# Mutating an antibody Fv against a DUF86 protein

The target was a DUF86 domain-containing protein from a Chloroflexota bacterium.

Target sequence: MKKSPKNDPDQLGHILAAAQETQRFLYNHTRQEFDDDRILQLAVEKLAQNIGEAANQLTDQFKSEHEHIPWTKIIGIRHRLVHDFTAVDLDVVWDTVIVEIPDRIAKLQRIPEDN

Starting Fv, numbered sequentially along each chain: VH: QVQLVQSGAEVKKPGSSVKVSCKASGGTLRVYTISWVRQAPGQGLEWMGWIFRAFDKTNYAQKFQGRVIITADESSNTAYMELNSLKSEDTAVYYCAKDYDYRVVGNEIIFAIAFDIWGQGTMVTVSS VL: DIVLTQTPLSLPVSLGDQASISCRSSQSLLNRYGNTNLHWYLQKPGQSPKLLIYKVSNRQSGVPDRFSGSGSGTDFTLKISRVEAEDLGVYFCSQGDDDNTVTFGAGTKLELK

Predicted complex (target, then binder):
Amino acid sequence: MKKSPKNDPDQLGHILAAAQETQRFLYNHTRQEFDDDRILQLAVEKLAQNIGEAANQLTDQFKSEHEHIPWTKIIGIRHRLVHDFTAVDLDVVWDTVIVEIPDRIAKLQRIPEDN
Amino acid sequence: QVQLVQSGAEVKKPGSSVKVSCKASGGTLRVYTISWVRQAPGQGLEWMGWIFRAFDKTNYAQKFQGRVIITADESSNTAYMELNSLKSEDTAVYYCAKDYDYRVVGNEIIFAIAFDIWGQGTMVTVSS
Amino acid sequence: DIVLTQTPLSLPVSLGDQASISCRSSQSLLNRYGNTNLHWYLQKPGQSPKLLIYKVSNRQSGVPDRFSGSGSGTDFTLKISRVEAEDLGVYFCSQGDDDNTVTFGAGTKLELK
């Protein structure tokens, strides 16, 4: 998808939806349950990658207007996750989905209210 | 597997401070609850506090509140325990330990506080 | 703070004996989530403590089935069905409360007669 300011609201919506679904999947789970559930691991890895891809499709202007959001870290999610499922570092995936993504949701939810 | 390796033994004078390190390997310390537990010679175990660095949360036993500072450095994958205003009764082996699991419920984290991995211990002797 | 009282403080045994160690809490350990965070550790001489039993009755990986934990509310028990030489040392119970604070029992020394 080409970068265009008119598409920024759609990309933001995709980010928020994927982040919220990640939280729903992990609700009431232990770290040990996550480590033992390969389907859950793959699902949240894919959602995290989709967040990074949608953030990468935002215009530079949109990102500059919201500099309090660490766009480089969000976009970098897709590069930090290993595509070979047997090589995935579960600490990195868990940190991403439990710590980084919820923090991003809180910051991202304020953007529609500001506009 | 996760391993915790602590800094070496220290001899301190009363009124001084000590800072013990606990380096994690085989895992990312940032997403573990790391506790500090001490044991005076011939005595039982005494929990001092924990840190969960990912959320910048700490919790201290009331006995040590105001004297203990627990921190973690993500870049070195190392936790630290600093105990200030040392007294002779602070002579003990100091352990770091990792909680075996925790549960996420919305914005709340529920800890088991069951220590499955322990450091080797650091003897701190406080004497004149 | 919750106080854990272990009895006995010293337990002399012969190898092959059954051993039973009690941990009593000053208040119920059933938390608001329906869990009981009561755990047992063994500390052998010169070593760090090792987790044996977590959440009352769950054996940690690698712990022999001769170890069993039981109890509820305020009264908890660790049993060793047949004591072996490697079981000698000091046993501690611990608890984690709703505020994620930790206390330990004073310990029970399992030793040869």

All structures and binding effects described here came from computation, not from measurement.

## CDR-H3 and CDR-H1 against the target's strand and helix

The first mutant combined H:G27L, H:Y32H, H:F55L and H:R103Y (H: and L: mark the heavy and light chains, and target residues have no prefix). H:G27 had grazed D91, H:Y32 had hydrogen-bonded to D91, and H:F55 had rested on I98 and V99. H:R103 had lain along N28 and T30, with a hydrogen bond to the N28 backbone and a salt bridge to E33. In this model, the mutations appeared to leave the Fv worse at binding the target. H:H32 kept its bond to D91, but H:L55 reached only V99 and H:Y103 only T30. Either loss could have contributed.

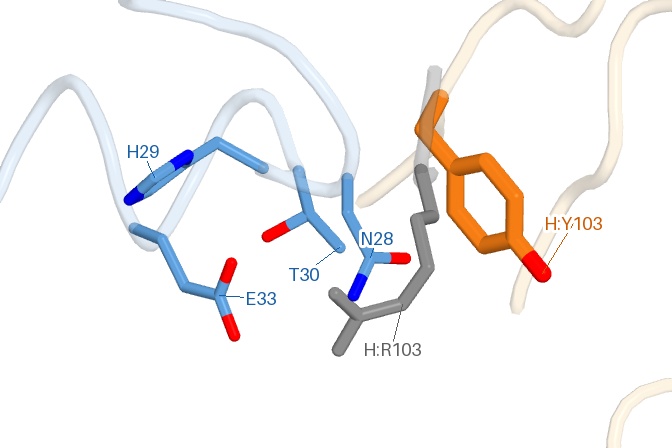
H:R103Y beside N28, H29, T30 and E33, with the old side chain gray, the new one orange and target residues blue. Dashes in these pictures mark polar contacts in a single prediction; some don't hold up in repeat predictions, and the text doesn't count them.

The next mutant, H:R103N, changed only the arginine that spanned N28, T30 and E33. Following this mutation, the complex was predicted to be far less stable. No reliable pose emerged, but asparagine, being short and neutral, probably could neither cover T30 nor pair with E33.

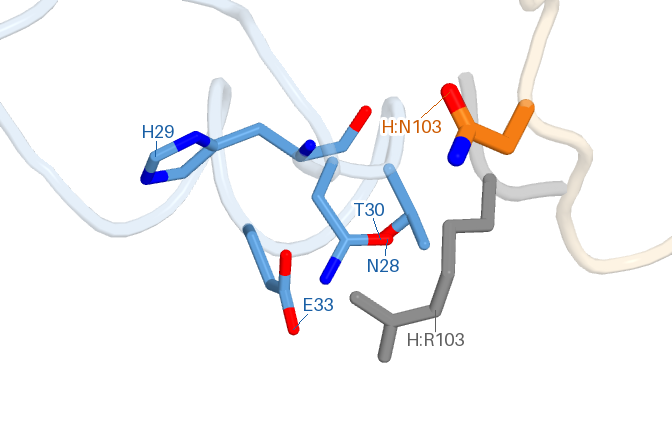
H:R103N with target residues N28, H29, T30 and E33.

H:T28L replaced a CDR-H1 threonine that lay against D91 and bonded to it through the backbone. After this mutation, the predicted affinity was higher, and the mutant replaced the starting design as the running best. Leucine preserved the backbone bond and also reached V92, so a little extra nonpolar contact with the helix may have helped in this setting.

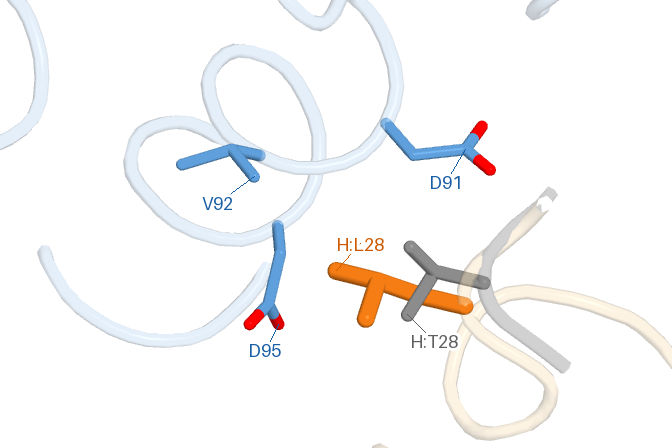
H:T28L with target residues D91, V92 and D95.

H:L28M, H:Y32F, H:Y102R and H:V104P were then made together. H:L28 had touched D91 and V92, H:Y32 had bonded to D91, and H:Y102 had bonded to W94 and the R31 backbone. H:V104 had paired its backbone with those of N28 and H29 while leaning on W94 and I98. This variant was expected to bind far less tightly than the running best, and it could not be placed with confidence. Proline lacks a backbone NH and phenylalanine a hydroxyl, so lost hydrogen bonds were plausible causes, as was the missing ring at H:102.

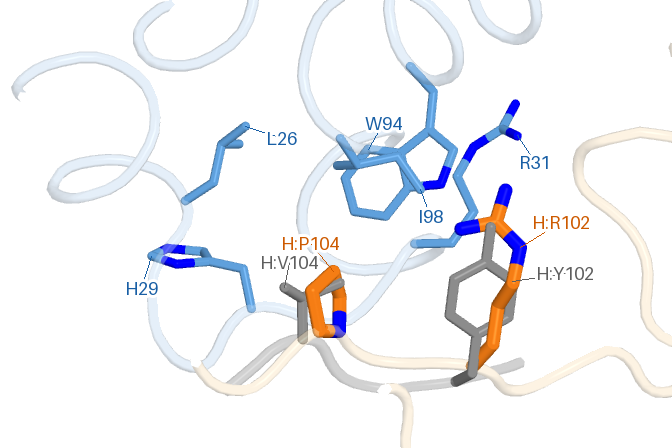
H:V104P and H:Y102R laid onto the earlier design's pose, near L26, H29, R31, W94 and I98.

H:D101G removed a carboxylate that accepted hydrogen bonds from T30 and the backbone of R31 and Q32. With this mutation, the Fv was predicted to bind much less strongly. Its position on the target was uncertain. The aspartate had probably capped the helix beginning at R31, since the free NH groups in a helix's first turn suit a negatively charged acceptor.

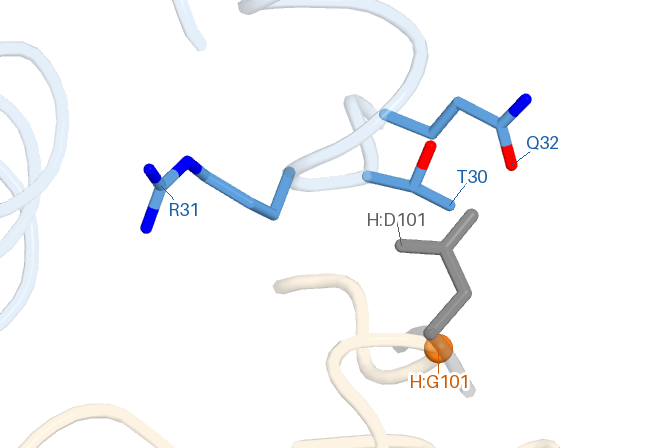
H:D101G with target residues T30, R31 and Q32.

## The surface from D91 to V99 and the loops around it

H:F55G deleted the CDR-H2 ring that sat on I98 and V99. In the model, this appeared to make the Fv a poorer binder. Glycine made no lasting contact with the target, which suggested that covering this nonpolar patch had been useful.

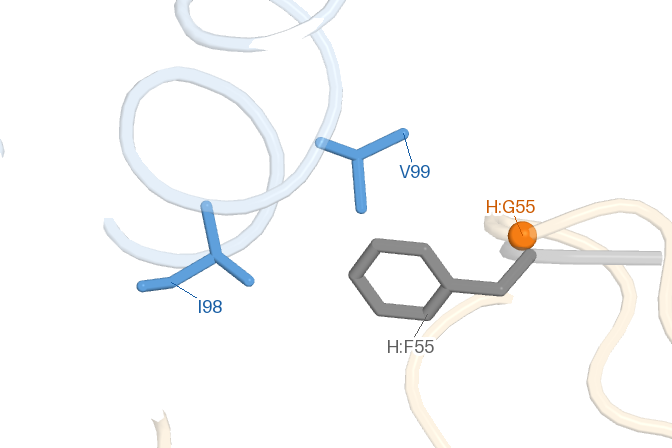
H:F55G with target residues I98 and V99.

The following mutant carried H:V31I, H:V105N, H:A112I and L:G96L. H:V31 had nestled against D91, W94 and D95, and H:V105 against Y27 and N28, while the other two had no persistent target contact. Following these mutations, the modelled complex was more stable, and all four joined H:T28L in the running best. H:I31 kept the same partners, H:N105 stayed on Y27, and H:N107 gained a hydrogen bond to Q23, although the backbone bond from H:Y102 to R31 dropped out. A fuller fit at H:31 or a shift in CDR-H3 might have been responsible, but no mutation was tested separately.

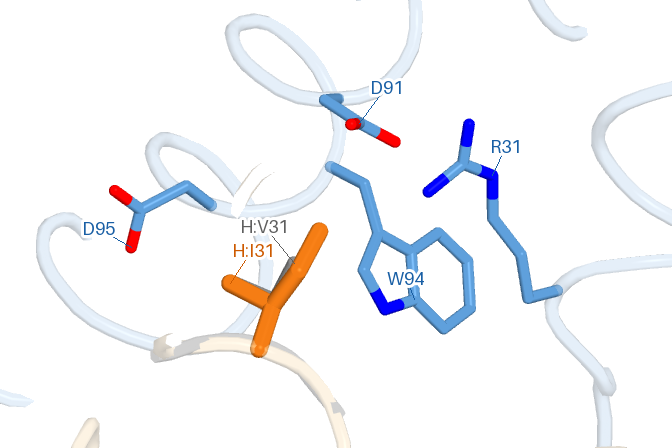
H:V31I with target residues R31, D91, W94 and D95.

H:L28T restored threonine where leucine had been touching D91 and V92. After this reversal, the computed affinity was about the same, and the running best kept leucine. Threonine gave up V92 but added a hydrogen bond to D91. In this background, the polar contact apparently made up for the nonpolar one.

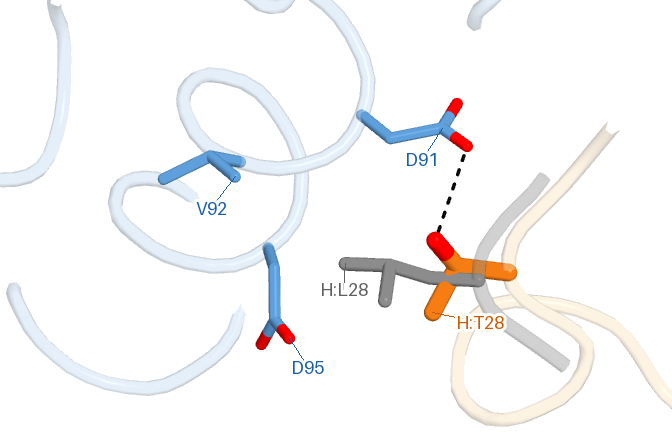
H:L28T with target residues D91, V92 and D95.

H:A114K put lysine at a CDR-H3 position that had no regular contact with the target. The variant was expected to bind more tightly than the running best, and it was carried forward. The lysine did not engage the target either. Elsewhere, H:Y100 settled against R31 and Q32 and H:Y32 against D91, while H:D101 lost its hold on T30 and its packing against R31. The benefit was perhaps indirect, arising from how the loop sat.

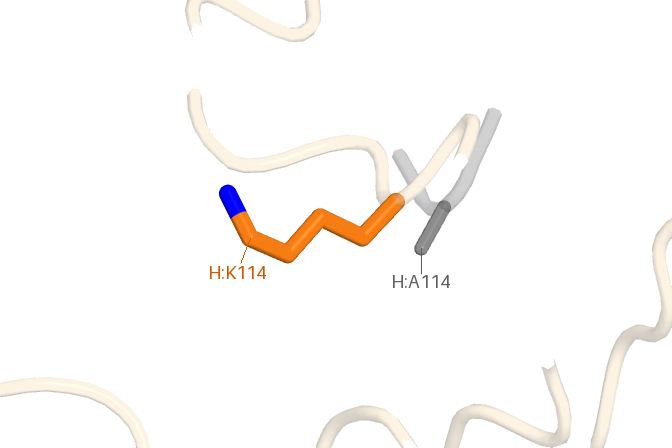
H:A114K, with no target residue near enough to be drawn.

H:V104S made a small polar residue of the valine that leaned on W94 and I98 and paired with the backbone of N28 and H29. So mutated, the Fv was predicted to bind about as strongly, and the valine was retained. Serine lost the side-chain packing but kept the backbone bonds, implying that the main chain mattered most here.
•••••
What needs to be done:
Look above for the line with "H:R103N with target" and copy exactly from it through the line with "H:L28M, H:Y32F, H:Y102R", both included. Omit the pictures.

Answer for this exercise:
H:R103N with target residues N28, H29, T30 and E33.

H:T28L replaced a CDR-H1 threonine that lay against D91 and bonded to it through the backbone. After this mutation, the predicted affinity was higher, and the mutant replaced the starting design as the running best. Leucine preserved the backbone bond and also reached V92, so a little extra nonpolar contact with the helix may have helped in this setting.

H:T28L with target residues D91, V92 and D95.

H:L28M, H:Y32F, H:Y102R and H:V104P were then made together. H:L28 had touched D91 and V92, H:Y32 had bonded to D91, and H:Y102 had bonded to W94 and the R31 backbone. H:V104 had paired its backbone with those of N28 and H29 while leaning on W94 and I98. This variant was expected to bind far less tightly than the running best, and it could not be placed with confidence. Proline lacks a backbone NH and phenylalanine a hydroxyl, so lost hydrogen bonds were plausible causes, as was the missing ring at H:102.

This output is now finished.